* **What this task involves**
This exercise needs the listing below duplicated exactly.

* **Records supplied**
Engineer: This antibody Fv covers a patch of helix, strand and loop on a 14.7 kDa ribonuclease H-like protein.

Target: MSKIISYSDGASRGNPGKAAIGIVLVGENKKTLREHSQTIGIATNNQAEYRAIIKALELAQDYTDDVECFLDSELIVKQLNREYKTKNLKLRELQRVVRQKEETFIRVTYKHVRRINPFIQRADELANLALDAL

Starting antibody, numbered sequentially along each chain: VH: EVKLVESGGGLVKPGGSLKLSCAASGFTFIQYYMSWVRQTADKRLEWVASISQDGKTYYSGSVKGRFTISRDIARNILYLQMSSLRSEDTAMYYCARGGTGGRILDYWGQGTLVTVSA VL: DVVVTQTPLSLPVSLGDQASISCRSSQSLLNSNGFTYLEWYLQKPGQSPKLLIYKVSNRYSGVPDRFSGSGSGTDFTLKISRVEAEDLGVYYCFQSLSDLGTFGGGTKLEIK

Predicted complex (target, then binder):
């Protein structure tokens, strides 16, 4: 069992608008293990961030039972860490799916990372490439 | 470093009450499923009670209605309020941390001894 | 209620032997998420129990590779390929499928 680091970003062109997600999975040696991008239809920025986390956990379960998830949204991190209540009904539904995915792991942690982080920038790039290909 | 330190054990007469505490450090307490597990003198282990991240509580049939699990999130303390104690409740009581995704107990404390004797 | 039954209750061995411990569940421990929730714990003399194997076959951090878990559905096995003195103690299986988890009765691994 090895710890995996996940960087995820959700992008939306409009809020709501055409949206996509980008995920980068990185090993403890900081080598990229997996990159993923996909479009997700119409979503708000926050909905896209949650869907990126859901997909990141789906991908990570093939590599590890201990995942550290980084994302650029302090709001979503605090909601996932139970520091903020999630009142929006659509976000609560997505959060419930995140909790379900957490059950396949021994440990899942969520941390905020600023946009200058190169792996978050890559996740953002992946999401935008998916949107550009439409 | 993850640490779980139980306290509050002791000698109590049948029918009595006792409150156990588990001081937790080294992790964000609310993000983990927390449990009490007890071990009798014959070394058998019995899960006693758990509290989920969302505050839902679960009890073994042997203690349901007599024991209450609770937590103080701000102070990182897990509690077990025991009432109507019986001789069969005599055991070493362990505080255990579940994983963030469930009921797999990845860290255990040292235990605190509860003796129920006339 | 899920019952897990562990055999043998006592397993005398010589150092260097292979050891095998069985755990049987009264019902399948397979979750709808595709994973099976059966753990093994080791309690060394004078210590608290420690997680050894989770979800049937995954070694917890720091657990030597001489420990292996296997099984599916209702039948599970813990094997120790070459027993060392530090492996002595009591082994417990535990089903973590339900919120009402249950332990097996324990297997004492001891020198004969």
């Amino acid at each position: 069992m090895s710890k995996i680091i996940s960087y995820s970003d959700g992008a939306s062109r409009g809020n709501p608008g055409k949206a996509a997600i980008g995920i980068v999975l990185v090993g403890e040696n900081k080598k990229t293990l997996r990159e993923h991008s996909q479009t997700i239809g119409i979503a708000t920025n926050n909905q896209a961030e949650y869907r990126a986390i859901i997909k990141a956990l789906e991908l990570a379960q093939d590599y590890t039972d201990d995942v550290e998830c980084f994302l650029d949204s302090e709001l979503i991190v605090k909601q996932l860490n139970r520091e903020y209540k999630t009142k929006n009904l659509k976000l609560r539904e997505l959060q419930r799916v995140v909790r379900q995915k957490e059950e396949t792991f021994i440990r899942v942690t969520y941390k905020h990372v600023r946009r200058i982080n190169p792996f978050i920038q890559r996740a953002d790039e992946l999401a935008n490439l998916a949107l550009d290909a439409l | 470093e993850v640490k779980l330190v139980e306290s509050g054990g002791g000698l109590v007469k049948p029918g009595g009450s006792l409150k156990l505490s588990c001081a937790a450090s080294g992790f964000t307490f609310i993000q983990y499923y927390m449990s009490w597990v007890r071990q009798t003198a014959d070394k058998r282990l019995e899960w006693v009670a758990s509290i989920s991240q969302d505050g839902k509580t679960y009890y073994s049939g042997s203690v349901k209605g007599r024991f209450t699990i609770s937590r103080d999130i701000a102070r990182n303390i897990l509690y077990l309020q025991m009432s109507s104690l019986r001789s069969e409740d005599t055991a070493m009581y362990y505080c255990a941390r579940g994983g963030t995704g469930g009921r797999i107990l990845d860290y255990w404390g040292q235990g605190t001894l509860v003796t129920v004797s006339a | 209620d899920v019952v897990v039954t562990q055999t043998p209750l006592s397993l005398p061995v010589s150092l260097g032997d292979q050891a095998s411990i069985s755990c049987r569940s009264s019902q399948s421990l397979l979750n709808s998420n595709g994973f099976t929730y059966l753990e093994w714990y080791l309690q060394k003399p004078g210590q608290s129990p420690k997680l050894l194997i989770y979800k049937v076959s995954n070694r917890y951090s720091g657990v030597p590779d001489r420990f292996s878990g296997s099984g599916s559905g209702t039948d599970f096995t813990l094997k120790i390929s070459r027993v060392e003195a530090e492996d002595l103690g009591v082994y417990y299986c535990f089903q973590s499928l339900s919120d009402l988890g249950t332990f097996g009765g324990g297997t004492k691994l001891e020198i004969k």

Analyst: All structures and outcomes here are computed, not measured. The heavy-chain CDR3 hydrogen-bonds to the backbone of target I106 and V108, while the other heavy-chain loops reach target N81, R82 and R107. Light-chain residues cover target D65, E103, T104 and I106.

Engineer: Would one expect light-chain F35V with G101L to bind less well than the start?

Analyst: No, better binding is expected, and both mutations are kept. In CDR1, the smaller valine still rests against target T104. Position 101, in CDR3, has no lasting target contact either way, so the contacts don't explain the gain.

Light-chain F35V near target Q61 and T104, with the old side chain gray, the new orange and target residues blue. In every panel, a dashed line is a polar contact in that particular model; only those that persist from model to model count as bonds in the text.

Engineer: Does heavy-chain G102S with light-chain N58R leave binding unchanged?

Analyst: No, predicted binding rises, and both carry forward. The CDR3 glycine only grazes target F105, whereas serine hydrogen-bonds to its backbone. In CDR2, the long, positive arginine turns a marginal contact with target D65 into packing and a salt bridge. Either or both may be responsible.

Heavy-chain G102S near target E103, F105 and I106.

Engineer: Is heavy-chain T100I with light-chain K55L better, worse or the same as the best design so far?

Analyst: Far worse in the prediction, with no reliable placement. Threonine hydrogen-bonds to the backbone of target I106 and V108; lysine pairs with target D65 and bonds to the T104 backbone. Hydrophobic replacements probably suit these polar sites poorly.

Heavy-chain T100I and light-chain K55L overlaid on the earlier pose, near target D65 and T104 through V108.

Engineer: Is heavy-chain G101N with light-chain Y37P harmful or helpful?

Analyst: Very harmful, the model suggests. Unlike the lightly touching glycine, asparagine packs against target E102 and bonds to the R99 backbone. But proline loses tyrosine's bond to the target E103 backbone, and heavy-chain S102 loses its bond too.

* **Final answer**
Engineer: This antibody Fv covers a patch of helix, strand and loop on a 14.7 kDa ribonuclease H-like protein.

Target: MSKIISYSDGASRGNPGKAAIGIVLVGENKKTLREHSQTIGIATNNQAEYRAIIKALELAQDYTDDVECFLDSELIVKQLNREYKTKNLKLRELQRVVRQKEETFIRVTYKHVRRINPFIQRADELANLALDAL

Starting antibody, numbered sequentially along each chain: VH: EVKLVESGGGLVKPGGSLKLSCAASGFTFIQYYMSWVRQTADKRLEWVASISQDGKTYYSGSVKGRFTISRDIARNILYLQMSSLRSEDTAMYYCARGGTGGRILDYWGQGTLVTVSA VL: DVVVTQTPLSLPVSLGDQASISCRSSQSLLNSNGFTYLEWYLQKPGQSPKLLIYKVSNRYSGVPDRFSGSGSGTDFTLKISRVEAEDLGVYYCFQSLSDLGTFGGGTKLEIK

Predicted complex (target, then binder):
């Protein structure tokens, strides 16, 4: 069992608008293990961030039972860490799916990372490439 | 470093009450499923009670209605309020941390001894 | 209620032997998420129990590779390929499928 680091970003062109997600999975040696991008239809920025986390956990379960998830949204991190209540009904539904995915792991942690982080920038790039290909 | 330190054990007469505490450090307490597990003198282990991240509580049939699990999130303390104690409740009581995704107990404390004797 | 039954209750061995411990569940421990929730714990003399194997076959951090878990559905096995003195103690299986988890009765691994 090895710890995996996940960087995820959700992008939306409009809020709501055409949206996509980008995920980068990185090993403890900081080598990229997996990159993923996909479009997700119409979503708000926050909905896209949650869907990126859901997909990141789906991908990570093939590599590890201990995942550290980084994302650029302090709001979503605090909601996932139970520091903020999630009142929006659509976000609560997505959060419930995140909790379900957490059950396949021994440990899942969520941390905020600023946009200058190169792996978050890559996740953002992946999401935008998916949107550009439409 | 993850640490779980139980306290509050002791000698109590049948029918009595006792409150156990588990001081937790080294992790964000609310993000983990927390449990009490007890071990009798014959070394058998019995899960006693758990509290989920969302505050839902679960009890073994042997203690349901007599024991209450609770937590103080701000102070990182897990509690077990025991009432109507019986001789069969005599055991070493362990505080255990579940994983963030469930009921797999990845860290255990040292235990605190509860003796129920006339 | 899920019952897990562990055999043998006592397993005398010589150092260097292979050891095998069985755990049987009264019902399948397979979750709808595709994973099976059966753990093994080791309690060394004078210590608290420690997680050894989770979800049937995954070694917890720091657990030597001489420990292996296997099984599916209702039948599970813990094997120790070459027993060392530090492996002595009591082994417990535990089903973590339900919120009402249950332990097996324990297997004492001891020198004969």
């Amino acid at each position: 069992m090895s710890k995996i680091i996940s960087y995820s970003d959700g992008a939306s062109r409009g809020n709501p608008g055409k949206a996509a997600i980008g995920i980068v999975l990185v090993g403890e040696n900081k080598k990229t293990l997996r990159e993923h991008s996909q479009t997700i239809g119409i979503a708000t920025n926050n909905q896209a961030e949650y869907r990126a986390i859901i997909k990141a956990l789906e991908l990570a379960q093939d590599y590890t039972d201990d995942v550290e998830c980084f994302l650029d949204s302090e709001l979503i991190v605090k909601q996932l860490n139970r520091e903020y209540k999630t009142k929006n009904l659509k976000l609560r539904e997505l959060q419930r799916v995140v909790r379900q995915k957490e059950e396949t792991f021994i440990r899942v942690t969520y941390k905020h990372v600023r946009r200058i982080n190169p792996f978050i920038q890559r996740a953002d790039e992946l999401a935008n490439l998916a949107l550009d290909a439409l | 470093e993850v640490k779980l330190v139980e306290s509050g054990g002791g000698l109590v007469k049948p029918g009595g009450s006792l409150k156990l505490s588990c001081a937790a450090s080294g992790f964000t307490f609310i993000q983990y499923y927390m449990s009490w597990v007890r071990q009798t003198a014959d070394k058998r282990l019995e899960w006693v009670a758990s509290i989920s991240q969302d505050g839902k509580t679960y009890y073994s049939g042997s203690v349901k209605g007599r024991f209450t699990i609770s937590r103080d999130i701000a102070r990182n303390i897990l509690y077990l309020q025991m009432s109507s104690l019986r001789s069969e409740d005599t055991a070493m009581y362990y505080c255990a941390r579940g994983g963030t995704g469930g009921r797999i107990l990845d860290y255990w404390g040292q235990g605190t001894l509860v003796t129920v004797s006339a | 209620d899920v019952v897990v039954t562990q055999t043998p209750l006592s397993l005398p061995v010589s150092l260097g032997d292979q050891a095998s411990i069985s755990c049987r569940s009264s019902q399948s421990l397979l979750n709808s998420n595709g994973f099976t929730y059966l753990e093994w714990y080791l309690q060394k003399p004078g210590q608290s129990p420690k997680l050894l194997i989770y979800k049937v076959s995954n070694r917890y951090s720091g657990v030597p590779d001489r420990f292996s878990g296997s099984g599916s559905g209702t039948d599970f096995t813990l094997k120790i390929s070459r027993v060392e003195a530090e492996d002595l103690g009591v082994y417990y299986c535990f089903q973590s499928l339900s919120d009402l988890g249950t332990f097996g009765g324990g297997t004492k691994l001891e020198i004969k």

Analyst: All structures and outcomes here are computed, not measured. The heavy-chain CDR3 hydrogen-bonds to the backbone of target I106 and V108, while the other heavy-chain loops reach target N81, R82 and R107. Light-chain residues cover target D65, E103, T104 and I106.

Engineer: Would one expect light-chain F35V with G101L to bind less well than the start?

Analyst: No, better binding is expected, and both mutations are kept. In CDR1, the smaller valine still rests against target T104. Position 101, in CDR3, has no lasting target contact either way, so the contacts don't explain the gain.

Light-chain F35V near target Q61 and T104, with the old side chain gray, the new orange and target residues blue. In every panel, a dashed line is a polar contact in that particular model; only those that persist from model to model count as bonds in the text.

Engineer: Does heavy-chain G102S with light-chain N58R leave binding unchanged?

Analyst: No, predicted binding rises, and both carry forward. The CDR3 glycine only grazes target F105, whereas serine hydrogen-bonds to its backbone. In CDR2, the long, positive arginine turns a marginal contact with target D65 into packing and a salt bridge. Either or both may be responsible.

Heavy-chain G102S near target E103, F105 and I106.

Engineer: Is heavy-chain T100I with light-chain K55L better, worse or the same as the best design so far?

Analyst: Far worse in the prediction, with no reliable placement. Threonine hydrogen-bonds to the backbone of target I106 and V108; lysine pairs with target D65 and bonds to the T104 backbone. Hydrophobic replacements probably suit these polar sites poorly.

Heavy-chain T100I and light-chain K55L overlaid on the earlier pose, near target D65 and T104 through V108.

Engineer: Is heavy-chain G101N with light-chain Y37P harmful or helpful?

Analyst: Very harmful, the model suggests. Unlike the lightly touching glycine, asparagine packs against target E102 and bonds to the R99 backbone. But proline loses tyrosine's bond to the target E103 backbone, and heavy-chain S102 loses its bond too.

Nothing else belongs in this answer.